Activity:
From the entries below, copy out all lines holding "best".

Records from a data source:

===

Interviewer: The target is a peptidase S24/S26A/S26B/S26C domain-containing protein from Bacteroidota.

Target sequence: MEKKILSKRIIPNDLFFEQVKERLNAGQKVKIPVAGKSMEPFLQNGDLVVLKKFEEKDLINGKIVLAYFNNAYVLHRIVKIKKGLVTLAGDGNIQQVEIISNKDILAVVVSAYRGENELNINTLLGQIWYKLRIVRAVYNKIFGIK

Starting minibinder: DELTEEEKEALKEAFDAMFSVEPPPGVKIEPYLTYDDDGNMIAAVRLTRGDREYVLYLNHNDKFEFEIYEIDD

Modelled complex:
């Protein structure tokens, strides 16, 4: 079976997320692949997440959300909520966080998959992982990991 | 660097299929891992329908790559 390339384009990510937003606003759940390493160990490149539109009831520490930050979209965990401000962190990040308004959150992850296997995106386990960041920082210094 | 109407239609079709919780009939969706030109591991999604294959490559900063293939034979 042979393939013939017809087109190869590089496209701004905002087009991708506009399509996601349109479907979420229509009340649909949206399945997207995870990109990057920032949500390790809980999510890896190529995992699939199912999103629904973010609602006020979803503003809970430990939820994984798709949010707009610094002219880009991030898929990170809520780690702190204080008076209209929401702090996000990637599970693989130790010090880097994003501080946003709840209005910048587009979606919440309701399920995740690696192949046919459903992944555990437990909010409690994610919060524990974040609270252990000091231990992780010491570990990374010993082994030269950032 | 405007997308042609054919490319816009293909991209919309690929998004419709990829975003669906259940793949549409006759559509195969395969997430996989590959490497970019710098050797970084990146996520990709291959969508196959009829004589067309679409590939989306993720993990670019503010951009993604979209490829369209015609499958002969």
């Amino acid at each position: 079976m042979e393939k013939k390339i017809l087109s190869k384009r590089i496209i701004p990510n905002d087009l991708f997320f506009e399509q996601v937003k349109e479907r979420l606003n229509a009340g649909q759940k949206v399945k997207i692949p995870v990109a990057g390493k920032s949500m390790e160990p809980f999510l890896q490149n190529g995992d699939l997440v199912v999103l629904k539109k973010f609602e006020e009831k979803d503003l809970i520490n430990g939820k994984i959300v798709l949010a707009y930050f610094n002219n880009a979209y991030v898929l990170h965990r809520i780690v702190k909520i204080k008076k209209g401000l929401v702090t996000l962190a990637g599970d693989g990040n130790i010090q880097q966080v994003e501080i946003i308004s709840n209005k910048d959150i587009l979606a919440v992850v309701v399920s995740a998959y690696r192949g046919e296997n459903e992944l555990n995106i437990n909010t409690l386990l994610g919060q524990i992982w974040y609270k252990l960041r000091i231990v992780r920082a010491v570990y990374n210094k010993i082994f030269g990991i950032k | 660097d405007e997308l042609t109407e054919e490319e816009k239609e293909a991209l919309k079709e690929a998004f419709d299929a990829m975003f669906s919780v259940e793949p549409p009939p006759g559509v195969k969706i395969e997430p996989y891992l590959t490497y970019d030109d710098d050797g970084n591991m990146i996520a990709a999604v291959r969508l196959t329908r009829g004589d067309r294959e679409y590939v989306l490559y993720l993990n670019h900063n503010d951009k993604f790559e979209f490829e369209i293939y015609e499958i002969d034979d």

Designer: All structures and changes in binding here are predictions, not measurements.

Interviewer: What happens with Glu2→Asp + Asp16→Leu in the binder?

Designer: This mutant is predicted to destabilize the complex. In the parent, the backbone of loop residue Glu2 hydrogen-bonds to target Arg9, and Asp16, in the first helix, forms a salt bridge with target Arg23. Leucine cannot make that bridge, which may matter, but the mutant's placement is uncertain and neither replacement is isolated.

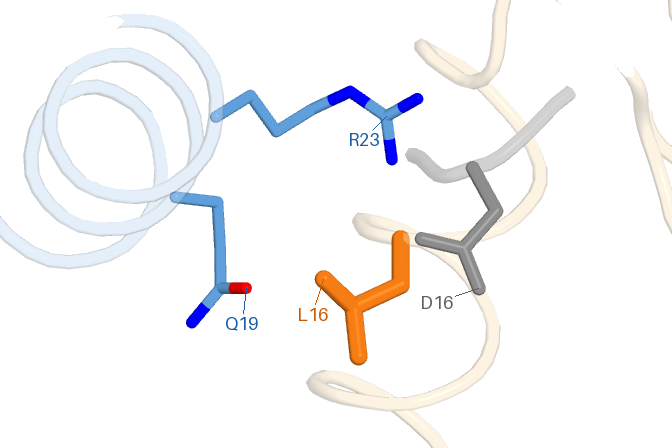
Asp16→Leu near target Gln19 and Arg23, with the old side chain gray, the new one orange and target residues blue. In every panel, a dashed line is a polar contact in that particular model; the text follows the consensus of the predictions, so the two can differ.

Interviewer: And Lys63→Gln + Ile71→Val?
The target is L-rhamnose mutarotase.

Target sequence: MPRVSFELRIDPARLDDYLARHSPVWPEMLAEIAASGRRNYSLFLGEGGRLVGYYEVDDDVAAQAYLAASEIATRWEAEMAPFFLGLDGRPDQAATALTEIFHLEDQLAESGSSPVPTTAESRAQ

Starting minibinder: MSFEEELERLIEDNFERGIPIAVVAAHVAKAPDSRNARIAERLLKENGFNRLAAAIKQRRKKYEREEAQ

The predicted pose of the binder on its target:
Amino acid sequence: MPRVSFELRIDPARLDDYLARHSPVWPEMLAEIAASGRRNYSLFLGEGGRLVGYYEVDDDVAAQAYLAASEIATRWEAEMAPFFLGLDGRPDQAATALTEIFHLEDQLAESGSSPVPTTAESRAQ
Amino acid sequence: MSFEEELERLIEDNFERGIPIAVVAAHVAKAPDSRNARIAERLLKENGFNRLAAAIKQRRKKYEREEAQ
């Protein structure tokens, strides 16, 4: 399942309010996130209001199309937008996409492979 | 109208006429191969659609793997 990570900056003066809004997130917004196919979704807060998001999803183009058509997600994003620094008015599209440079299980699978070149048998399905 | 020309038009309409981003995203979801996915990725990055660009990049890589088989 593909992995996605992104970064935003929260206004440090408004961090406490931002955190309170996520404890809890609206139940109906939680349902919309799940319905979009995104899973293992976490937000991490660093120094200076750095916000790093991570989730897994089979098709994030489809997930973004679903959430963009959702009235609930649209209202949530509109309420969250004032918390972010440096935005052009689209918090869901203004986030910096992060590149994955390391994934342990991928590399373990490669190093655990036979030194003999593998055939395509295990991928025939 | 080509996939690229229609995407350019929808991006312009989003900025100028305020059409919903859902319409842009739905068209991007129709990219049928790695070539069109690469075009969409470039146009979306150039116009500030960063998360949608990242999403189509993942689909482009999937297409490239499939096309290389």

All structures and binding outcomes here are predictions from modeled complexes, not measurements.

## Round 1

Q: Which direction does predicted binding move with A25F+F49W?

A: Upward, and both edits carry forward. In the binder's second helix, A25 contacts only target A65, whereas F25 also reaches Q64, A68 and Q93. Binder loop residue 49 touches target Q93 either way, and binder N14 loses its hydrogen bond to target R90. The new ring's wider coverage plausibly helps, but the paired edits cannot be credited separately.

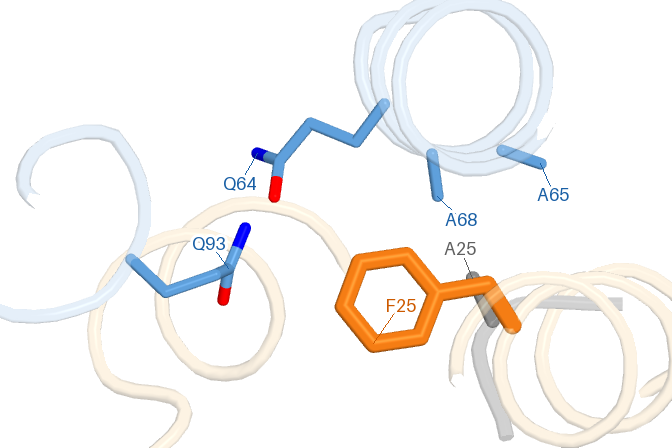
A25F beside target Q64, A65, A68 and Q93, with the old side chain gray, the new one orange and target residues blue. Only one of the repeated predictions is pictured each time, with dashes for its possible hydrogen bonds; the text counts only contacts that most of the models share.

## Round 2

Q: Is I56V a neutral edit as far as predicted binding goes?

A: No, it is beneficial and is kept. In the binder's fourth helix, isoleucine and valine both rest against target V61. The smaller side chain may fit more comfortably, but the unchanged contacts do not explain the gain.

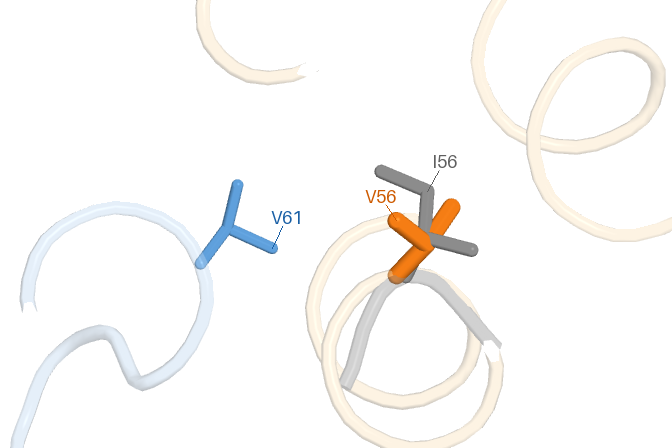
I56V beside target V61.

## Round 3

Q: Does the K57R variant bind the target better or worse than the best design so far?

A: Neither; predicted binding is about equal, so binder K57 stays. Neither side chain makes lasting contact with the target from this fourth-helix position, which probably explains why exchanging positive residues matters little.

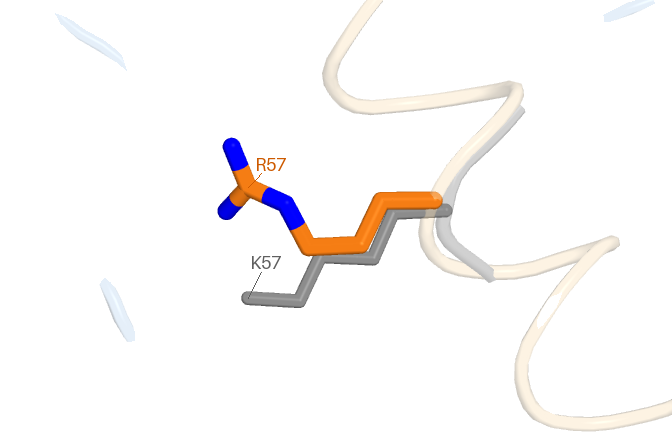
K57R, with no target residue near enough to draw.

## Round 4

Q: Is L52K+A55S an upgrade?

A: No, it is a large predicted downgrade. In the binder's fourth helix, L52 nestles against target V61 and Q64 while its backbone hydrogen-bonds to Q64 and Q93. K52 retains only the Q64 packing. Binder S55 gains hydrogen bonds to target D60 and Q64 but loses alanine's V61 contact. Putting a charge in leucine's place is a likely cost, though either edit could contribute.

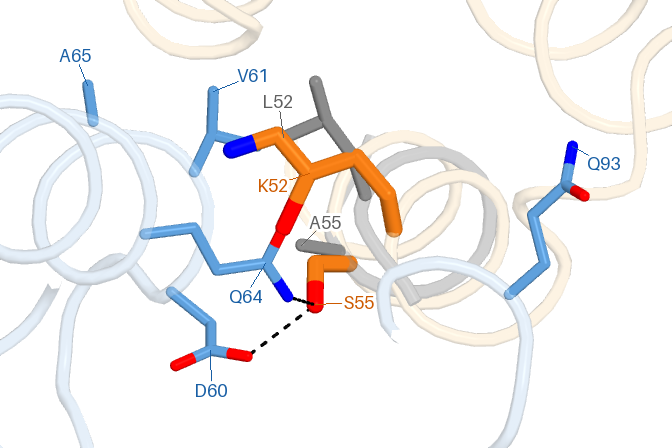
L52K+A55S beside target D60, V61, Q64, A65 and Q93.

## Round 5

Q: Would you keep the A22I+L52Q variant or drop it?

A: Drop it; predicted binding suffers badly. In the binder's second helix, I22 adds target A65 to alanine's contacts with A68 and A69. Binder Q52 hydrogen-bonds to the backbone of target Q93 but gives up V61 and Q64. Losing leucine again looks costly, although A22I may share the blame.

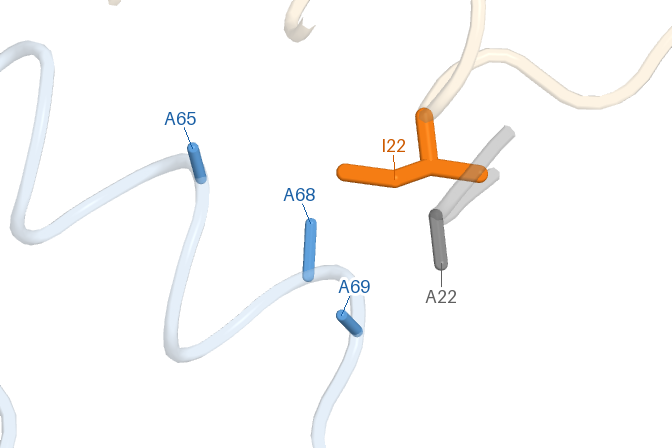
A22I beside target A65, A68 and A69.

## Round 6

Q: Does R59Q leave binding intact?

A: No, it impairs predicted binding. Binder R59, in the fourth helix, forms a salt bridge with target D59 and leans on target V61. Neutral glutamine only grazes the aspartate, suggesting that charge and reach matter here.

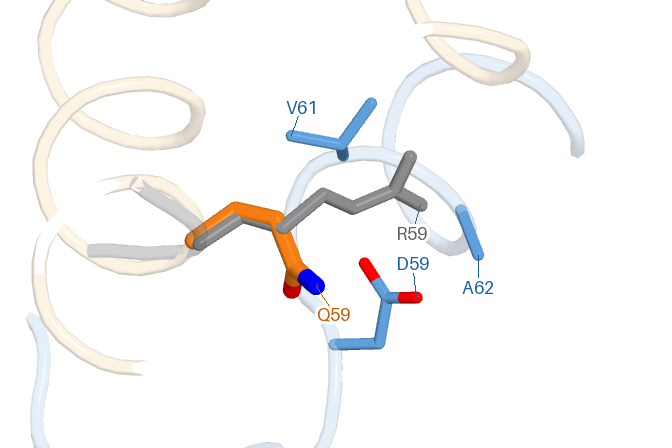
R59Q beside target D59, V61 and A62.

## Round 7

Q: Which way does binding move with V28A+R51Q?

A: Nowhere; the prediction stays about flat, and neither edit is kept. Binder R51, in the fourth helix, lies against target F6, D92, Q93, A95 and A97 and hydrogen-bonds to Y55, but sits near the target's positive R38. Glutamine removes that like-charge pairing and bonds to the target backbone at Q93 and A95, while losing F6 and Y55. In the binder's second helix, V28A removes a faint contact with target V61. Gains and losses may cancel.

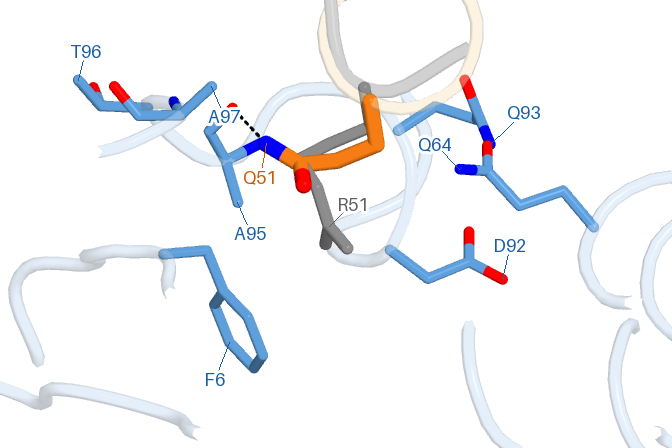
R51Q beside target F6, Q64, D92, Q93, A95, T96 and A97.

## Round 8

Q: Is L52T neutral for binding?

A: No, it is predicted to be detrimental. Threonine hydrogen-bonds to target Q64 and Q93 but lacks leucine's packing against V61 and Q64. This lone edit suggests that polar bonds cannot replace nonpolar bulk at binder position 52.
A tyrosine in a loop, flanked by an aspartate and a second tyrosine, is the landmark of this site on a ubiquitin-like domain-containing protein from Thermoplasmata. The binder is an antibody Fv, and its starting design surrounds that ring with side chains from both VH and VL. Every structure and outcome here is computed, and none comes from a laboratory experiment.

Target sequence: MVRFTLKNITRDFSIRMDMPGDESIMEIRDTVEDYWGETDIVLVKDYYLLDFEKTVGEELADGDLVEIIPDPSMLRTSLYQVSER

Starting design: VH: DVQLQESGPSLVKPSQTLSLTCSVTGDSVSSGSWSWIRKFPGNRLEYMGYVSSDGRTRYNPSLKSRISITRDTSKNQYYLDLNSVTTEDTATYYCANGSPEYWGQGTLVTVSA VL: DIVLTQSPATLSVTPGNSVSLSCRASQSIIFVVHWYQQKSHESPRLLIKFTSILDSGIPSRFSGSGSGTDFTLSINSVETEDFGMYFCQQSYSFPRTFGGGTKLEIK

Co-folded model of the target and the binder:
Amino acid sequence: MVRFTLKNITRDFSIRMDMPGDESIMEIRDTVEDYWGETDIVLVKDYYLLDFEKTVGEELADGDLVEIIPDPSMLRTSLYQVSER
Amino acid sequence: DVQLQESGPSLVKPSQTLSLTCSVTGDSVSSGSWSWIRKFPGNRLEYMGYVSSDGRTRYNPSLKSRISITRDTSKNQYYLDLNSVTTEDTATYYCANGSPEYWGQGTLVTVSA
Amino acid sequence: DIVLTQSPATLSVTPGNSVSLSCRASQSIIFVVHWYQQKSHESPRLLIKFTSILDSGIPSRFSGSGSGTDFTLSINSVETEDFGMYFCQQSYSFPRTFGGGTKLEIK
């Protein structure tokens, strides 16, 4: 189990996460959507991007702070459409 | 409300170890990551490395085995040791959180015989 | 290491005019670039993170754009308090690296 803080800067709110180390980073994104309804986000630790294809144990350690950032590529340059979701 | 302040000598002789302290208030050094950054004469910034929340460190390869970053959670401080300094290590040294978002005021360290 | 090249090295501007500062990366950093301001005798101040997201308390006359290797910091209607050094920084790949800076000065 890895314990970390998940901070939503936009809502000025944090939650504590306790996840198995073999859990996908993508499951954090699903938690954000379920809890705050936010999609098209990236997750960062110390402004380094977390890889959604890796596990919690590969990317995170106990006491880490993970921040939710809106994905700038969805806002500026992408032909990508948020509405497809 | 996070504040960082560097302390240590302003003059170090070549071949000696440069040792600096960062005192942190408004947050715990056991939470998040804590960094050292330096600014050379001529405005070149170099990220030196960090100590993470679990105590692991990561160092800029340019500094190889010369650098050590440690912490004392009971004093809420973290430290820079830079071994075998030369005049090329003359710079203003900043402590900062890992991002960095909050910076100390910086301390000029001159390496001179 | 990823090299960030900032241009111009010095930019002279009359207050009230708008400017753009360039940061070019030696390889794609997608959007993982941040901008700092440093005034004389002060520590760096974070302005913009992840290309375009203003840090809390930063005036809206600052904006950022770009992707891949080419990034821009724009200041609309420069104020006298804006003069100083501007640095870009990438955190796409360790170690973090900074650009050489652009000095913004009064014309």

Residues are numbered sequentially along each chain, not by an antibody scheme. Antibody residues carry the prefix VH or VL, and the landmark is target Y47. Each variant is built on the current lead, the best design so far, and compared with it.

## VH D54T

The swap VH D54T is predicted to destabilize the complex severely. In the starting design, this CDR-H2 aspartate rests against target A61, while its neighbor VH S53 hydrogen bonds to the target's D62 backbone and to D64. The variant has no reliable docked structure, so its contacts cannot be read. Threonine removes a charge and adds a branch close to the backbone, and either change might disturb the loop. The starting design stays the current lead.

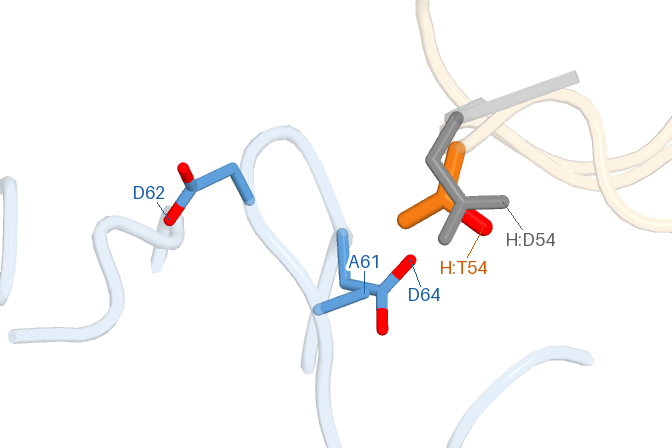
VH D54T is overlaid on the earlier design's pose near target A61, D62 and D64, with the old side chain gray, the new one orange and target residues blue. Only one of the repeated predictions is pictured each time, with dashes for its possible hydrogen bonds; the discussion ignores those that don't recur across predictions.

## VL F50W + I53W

===

Result of the exercise:
Q: Does the K57R variant bind the target better or worse than the best design so far?
Residues are numbered sequentially along each chain, not by an antibody scheme. Antibody residues carry the prefix VH or VL, and the landmark is target Y47. Each variant is built on the current lead, the best design so far, and compared with it.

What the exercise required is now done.